Die “eigenen vier Wände” sind durch das Grundgesetz geschützt. Unter dem Begriff Wohnung sind übrigens unter Umständen auch Kellerräume, Lagerhallen, Hinterzimmer von Kneipen oder Jagdhütten zu verstehen. Will
ein Kriminalbeamter oder eine Beamtin ein solches Objekt durchsuchen (Auffinden eines flüchtigen Straftäters, Suche nach Beweismitteln wie Diebesgut, Drogen, illegale Waffen), so muss er / sie im Normalfall hierfür
einen Gerichtsbeschluss beschaffen. Den Antrag hierzu kann nur die Staatsanwaltschaft stellen, den Beschluss selbst kann nur ein Richter oder eine Richterin ausstellen. Wenn also die Kripo zum Beispiel am
Sonntagabend einen Hinweis auf einen aktuell laufenden Waffenhandel in einem bestimmten Lagerhaus erhält, so müssten die Beamten sich eigentlich einen Durchsuchungsbeschluss besorgen. Erfahrungsgemäß ist aber zu
dieser Zeit weder ein Staatsanwalt noch ein Richter “aufzutreiben”. Zumindest würde es ungewöhnlich lange dauern, bis man das gewünschte “Stück Papier” in Händen halten könnte. Anderseits muss man befürchten, dass
die Täter ein paar Stunden später nicht mehr auf frischer Tat in der Lagerhalle erwischt werden könnten. Wenn man also mit der Durchsuchung der Lagerhalle (durch die zeitaufwendige Beschaffung eines
Gerichtsbeschlusses) in Verzug geraten würde, bestünde die Gefahr, dass man den gewünschten Erfolg der Maßnahme gar nicht mehr erreichen kann. Daher besteht in einem solchen Fall
Gefahr im Verzug und die Polizei kann ohne Gerichtsbeschluss die Lagerhalle stürmen.
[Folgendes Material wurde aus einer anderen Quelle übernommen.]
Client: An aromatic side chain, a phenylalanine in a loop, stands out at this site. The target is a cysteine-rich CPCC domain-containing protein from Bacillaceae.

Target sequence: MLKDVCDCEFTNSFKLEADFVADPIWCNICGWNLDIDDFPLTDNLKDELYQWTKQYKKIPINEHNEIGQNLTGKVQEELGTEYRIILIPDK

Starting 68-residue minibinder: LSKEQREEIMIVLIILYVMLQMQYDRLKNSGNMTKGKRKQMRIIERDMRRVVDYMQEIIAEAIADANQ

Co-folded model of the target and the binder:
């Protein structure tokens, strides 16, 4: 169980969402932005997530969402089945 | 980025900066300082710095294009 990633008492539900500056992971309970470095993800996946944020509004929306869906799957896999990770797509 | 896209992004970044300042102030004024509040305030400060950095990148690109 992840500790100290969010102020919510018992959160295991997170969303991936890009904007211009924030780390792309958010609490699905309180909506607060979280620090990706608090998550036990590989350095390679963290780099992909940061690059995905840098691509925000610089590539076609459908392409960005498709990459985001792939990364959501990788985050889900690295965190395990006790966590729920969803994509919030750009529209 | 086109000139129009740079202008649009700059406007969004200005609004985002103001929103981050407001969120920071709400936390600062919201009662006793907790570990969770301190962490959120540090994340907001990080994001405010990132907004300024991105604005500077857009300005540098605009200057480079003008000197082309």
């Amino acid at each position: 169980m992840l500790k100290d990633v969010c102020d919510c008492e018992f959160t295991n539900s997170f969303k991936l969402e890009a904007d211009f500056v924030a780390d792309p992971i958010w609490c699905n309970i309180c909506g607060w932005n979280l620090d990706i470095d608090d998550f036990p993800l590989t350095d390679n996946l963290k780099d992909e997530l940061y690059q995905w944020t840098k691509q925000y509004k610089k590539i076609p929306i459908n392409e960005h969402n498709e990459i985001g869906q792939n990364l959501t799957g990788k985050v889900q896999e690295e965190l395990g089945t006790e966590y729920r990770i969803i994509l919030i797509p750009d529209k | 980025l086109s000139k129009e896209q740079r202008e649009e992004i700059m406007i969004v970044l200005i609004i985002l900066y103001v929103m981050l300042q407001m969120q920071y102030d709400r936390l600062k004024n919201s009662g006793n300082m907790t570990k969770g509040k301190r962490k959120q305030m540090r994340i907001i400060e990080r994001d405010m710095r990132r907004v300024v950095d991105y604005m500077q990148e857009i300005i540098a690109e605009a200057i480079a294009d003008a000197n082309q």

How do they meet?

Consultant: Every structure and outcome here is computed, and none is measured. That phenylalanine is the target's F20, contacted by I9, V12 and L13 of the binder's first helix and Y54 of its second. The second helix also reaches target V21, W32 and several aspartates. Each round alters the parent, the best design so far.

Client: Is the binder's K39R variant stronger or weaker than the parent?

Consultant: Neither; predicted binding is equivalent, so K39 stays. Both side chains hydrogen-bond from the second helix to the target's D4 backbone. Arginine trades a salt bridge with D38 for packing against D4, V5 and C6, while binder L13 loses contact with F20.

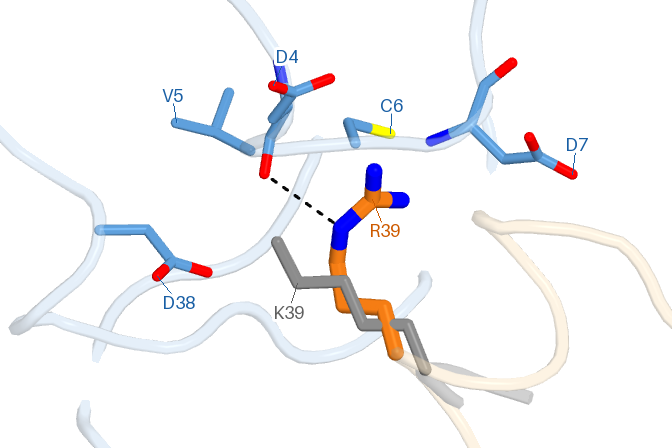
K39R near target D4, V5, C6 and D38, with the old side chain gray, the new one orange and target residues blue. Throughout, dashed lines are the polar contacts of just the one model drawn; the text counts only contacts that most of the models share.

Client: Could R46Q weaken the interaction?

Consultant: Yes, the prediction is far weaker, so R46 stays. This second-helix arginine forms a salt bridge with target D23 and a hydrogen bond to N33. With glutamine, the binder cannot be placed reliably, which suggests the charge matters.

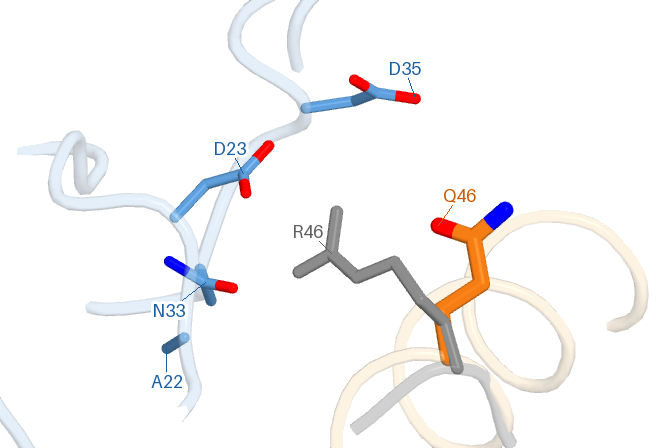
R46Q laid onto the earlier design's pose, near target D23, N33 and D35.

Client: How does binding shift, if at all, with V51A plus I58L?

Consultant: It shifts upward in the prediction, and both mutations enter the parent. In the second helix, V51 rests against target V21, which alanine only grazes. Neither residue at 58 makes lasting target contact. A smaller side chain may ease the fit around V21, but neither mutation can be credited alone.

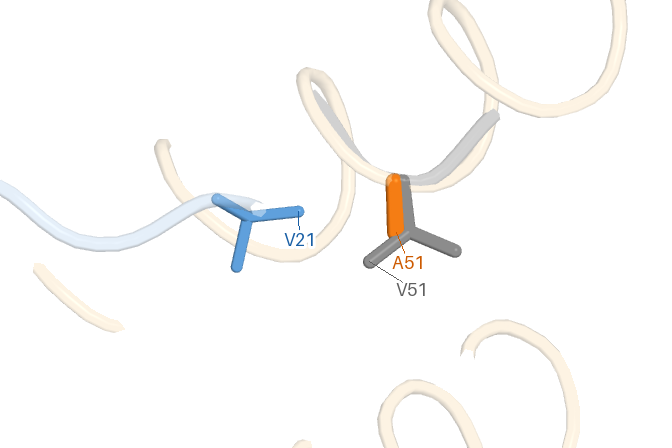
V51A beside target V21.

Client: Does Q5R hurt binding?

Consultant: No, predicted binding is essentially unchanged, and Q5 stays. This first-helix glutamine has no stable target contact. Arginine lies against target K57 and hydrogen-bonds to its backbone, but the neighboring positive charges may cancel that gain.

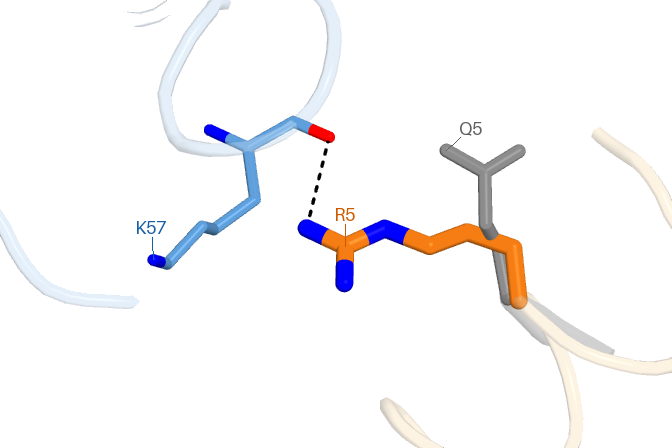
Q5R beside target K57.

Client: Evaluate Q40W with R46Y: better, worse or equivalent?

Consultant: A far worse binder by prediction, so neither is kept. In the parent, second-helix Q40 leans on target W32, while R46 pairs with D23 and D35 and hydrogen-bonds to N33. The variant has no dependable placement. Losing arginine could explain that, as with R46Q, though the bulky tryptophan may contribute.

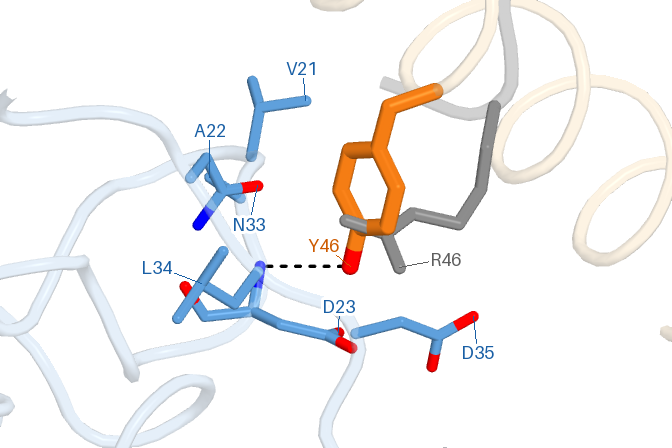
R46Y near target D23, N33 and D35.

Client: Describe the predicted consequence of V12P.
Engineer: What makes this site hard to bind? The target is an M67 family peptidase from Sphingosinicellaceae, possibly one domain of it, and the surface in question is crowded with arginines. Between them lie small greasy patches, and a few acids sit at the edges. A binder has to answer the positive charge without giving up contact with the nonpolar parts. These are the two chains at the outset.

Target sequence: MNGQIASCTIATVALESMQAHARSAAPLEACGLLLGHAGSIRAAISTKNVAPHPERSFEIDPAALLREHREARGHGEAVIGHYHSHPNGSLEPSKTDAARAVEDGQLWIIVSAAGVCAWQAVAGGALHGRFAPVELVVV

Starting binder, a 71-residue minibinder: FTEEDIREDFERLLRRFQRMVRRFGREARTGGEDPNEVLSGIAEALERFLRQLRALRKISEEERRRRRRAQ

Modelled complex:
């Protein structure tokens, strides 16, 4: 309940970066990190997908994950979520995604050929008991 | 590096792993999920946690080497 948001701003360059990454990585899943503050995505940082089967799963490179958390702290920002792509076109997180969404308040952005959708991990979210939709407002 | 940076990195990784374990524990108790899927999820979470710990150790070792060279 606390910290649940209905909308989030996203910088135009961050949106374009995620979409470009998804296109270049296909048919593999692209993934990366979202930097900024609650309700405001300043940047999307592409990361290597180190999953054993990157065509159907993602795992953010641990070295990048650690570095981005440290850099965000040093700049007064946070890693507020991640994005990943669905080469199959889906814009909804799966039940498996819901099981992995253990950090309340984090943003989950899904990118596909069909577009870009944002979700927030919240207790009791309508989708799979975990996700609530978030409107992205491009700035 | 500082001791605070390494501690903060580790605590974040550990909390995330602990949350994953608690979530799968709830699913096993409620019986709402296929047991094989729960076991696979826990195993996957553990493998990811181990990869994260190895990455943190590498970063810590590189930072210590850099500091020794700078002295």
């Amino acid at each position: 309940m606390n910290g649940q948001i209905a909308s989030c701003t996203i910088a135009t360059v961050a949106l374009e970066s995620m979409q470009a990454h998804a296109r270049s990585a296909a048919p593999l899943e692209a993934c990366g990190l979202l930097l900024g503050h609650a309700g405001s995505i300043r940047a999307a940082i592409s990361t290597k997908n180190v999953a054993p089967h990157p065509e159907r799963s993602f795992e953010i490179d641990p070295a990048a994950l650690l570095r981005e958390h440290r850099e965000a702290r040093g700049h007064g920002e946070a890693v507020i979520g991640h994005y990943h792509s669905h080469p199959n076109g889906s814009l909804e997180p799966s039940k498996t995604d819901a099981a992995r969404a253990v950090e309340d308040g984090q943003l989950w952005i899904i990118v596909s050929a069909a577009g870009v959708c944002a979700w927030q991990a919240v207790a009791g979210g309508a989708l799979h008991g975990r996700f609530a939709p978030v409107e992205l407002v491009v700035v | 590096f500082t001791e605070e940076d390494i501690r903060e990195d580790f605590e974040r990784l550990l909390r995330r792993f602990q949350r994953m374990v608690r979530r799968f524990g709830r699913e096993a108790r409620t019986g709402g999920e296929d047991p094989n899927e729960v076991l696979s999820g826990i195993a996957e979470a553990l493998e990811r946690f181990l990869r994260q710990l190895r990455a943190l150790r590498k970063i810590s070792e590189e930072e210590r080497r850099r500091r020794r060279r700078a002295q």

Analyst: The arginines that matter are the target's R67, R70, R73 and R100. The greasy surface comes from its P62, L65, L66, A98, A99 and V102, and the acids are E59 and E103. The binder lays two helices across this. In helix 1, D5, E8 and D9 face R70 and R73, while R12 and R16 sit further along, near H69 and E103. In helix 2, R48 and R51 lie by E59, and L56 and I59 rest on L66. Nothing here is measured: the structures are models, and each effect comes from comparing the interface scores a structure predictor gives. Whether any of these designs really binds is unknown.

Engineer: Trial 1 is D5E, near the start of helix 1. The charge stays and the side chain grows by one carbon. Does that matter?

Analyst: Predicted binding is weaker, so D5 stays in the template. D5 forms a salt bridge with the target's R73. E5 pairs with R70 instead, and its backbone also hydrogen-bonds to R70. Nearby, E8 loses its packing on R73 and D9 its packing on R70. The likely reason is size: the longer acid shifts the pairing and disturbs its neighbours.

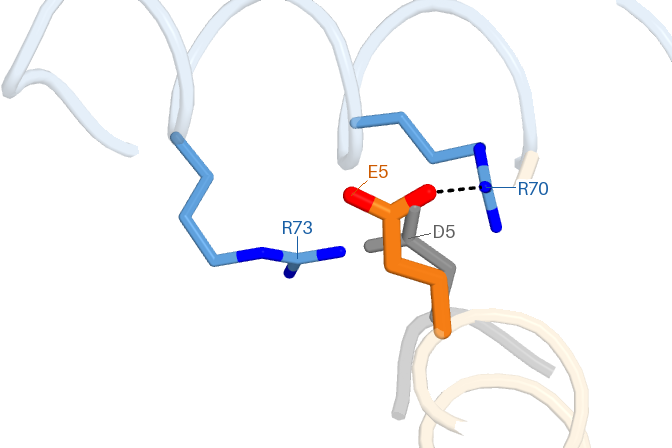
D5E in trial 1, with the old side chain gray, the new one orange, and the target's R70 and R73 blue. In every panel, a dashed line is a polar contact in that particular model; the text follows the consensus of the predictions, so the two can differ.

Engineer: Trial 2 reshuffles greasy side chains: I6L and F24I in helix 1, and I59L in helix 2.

Immer, wenn bei solchen polizeilichen Maßnahmen, die eigentlich nur ein Richter anordnen darf, der Erfolg der Aktion durch eine Verzögerung gefährdet würde, dürfen die Polizeibeamten die Maßnahme selbst anordnen und sofort durchführen. Sie müssen sich aber vorher ernsthaft bemühen, einen Staatsanwalt oder einen Richter zu erreichen und müssen dies auch in den Akten dokumentieren.